在臨床醫療中，對醫生而言心跳速率是一項重要的生命跡象來診斷人的基本健康狀況。心跳速率會根據各種不同的生理現象而產生變化，如心律不整，焦慮等等。更重要的是，正常的心跳速率因人而異。因此充分掌握個人心跳速率狀況是一項很重要的健康評估指標。除了在臨床醫療中，在運動當中即時監控心跳速率能夠有效的幫助我們達到最大的運動效率以及有效地防止受傷。根據上述的好處，近年來心跳速率監控器的需求越來越多的趨勢。 即時的心跳速率監控應用中，傳統的心跳速率監控是以心電圖來量測，然而心電圖的成本高及其使用上有所不便。目前心跳速率監控的新趨勢是利用光體積描述訊號，其有成本低，使用方便及能整合在穿戴式裝置上。然而光體積描述訊號在使用上遭遇最大的困難為晃動(Motion Artifacts)的干擾，過去相關的解決方法應用在實際上並不可行導致結果不準確。因此，我們需要有額外的訊息來分析訊號當中屬於晃動所造成的成分。三軸加速器的訊號能夠幫助分析晃動成分並且在受干擾的訊號當中抑制該晃動成分。在這篇論文中，我們提出了以光體積描述訊號及三軸加速器建立的抗晃動心跳速率監控系統。該系統具有兩個重要的部分，晃動消除和頻譜峰值追蹤。我們提出了一個基於可適性雜訊消除的低複雜度晃動消除法來有效地抑制晃動成分和基於卡爾曼濾波器的穩固頻譜峰值追蹤法來追蹤心跳在頻譜上的峰值。這個系統在心跳速率監控上有很好的準確度，展現出實際應用在穿戴式裝置上的潛力。

In clinical medical, heart rate (HR) is an important vital sign for doctors to access the general health of a person. Depending on the various physiological condition, like arrhythmia, anxiety and so forth, the HR changes accordingly. What’s more, normal HR varies from person to person. Knowing yours can be an important heart-healthy gauge. In addition to clinical medical, monitoring HR when exercising can help us to maximize the effect of exercising and prevent from getting injured. Benefits from the advantages mentioned above, the demands for HR monitors have increased in the recent years. In the application of real-time HR monitoring, Electrocardiogram (EKG) is traditional ways to monitor heart rate. EKG encounters high cost and inconvenience. Recent trend for HR monitoring is Photoplethysmography (PPG), which is low-cost, user-friendly and can be integrated into wearable devices.
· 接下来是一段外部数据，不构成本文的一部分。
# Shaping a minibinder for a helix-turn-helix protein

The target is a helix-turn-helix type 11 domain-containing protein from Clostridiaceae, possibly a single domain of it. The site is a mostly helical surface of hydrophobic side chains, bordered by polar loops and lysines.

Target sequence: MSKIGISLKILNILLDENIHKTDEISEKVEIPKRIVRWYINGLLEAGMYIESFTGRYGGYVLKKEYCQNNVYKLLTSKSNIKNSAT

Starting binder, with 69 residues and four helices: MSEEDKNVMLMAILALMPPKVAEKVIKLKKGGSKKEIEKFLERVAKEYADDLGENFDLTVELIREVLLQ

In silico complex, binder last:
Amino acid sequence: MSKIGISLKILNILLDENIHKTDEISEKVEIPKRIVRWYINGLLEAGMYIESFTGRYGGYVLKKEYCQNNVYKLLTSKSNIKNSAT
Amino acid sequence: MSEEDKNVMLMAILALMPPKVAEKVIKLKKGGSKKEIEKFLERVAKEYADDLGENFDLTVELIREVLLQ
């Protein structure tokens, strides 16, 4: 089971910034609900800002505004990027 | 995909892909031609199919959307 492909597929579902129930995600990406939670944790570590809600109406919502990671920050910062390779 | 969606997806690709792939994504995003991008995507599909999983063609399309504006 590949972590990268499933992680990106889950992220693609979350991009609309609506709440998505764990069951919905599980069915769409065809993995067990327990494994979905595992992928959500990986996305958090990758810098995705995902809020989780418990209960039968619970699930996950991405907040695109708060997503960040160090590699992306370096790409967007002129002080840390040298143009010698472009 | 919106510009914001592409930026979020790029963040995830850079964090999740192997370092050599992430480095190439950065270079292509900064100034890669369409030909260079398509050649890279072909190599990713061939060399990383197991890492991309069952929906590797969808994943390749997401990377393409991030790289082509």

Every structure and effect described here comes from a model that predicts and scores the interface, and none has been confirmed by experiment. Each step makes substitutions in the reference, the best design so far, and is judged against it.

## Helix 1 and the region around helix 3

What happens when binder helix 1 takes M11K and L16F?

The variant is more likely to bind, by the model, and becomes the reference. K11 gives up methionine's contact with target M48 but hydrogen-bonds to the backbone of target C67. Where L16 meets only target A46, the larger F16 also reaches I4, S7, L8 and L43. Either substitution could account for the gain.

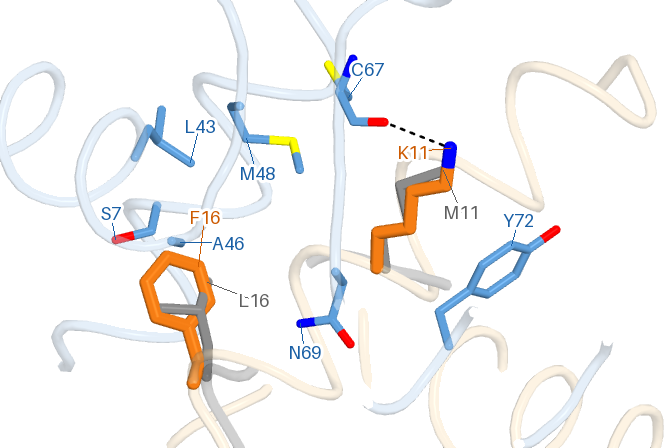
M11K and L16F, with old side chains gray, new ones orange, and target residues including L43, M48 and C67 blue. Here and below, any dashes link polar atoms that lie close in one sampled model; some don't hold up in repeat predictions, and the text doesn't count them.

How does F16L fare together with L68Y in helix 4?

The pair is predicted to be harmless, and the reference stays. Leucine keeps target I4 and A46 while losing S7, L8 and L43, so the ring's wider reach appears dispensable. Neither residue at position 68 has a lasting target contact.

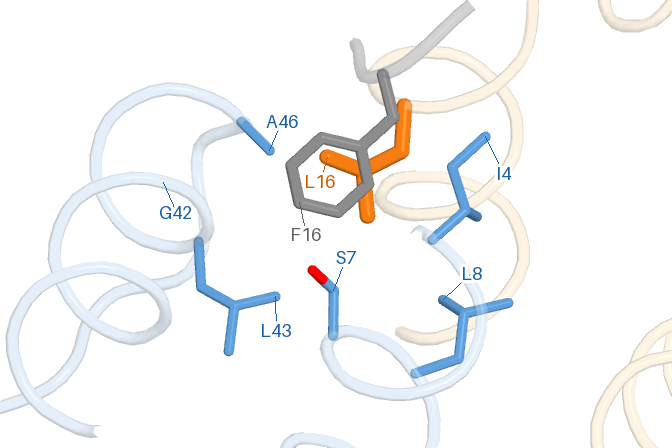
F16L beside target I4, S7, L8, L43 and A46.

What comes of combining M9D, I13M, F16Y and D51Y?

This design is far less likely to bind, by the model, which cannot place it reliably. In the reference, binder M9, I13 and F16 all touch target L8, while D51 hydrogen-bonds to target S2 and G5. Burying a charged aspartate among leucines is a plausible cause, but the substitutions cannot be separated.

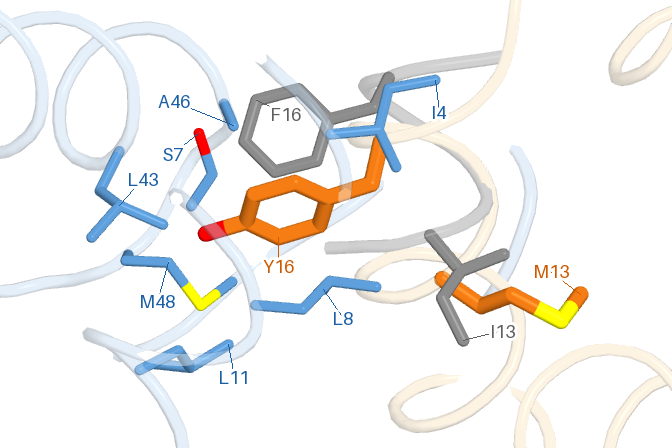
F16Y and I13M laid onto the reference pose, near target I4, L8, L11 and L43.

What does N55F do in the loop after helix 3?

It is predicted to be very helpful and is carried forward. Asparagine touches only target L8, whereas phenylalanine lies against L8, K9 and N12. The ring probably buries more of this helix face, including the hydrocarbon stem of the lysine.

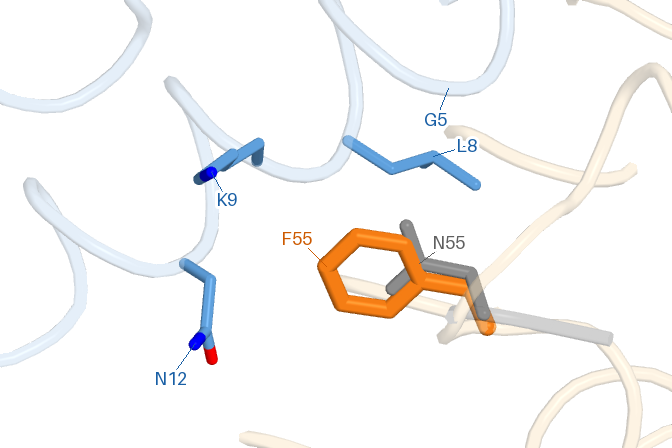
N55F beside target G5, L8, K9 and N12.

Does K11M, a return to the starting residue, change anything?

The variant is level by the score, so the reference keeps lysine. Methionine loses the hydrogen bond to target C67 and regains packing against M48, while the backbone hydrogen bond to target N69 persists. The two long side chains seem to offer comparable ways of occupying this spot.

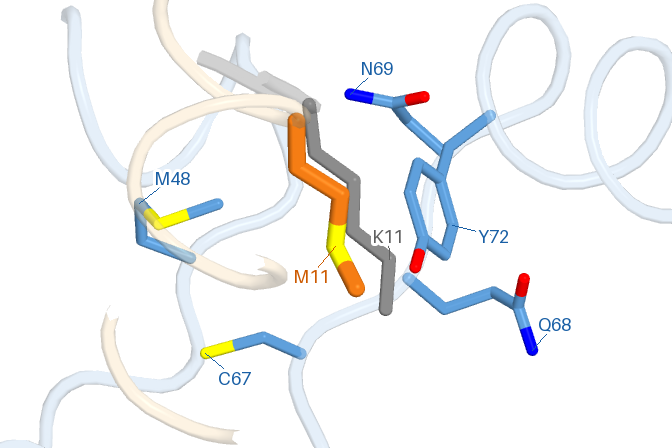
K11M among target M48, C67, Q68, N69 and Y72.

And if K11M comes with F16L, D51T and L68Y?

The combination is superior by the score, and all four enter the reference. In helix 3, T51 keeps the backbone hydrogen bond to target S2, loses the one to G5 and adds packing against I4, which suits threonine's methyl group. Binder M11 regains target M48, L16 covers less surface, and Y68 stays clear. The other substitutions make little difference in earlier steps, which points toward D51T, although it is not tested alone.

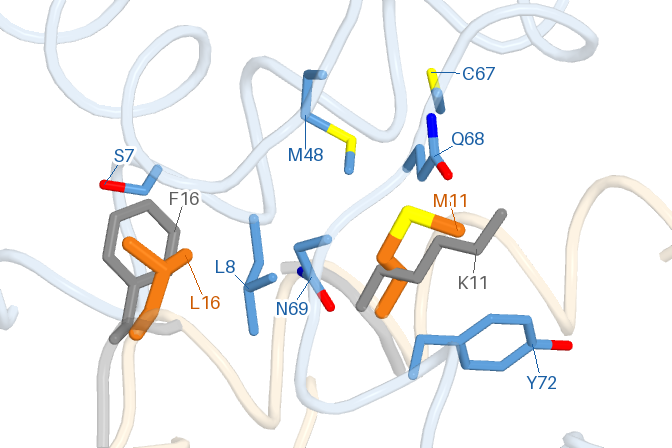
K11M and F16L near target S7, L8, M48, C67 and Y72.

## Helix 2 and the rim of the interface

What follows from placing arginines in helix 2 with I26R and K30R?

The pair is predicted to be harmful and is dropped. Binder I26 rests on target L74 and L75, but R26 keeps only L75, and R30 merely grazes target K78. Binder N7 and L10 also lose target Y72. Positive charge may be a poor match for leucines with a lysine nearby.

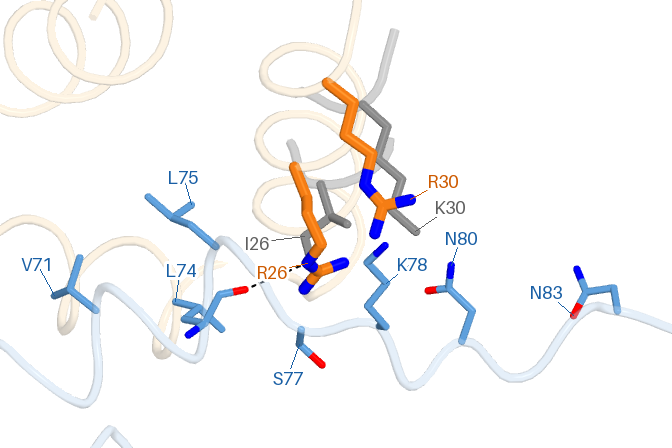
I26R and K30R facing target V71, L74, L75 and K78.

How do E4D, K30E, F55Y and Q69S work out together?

However, PPG will be interfered by motion artifacts (MA). Past works for HR monitoring from motion-corrupted PPG is not workable in real applications. As a result, we require additional information to analyze the signal components corresponding to MA. Tri-axis accelerometer is helpful to analyze the components of MA and suppress them from the corrupted PPG signal. In this work, we propose a motion-tolerant HR monitoring system with PPG signal and tri-axis accelerometer. The system has two key parts, motion artifact cancellation and spectral peak tracking. We propose a low-complexity motion artifact cancellation based on adaptive noise cancellation (ANC) to suppress the MA components effectively and a robust spectral peak tracking based on Kalma filter to track the peak corresponding to HR on the spectrum. This work has good accuracy of HR monitoring and show the potential to apply on wearable device in real application.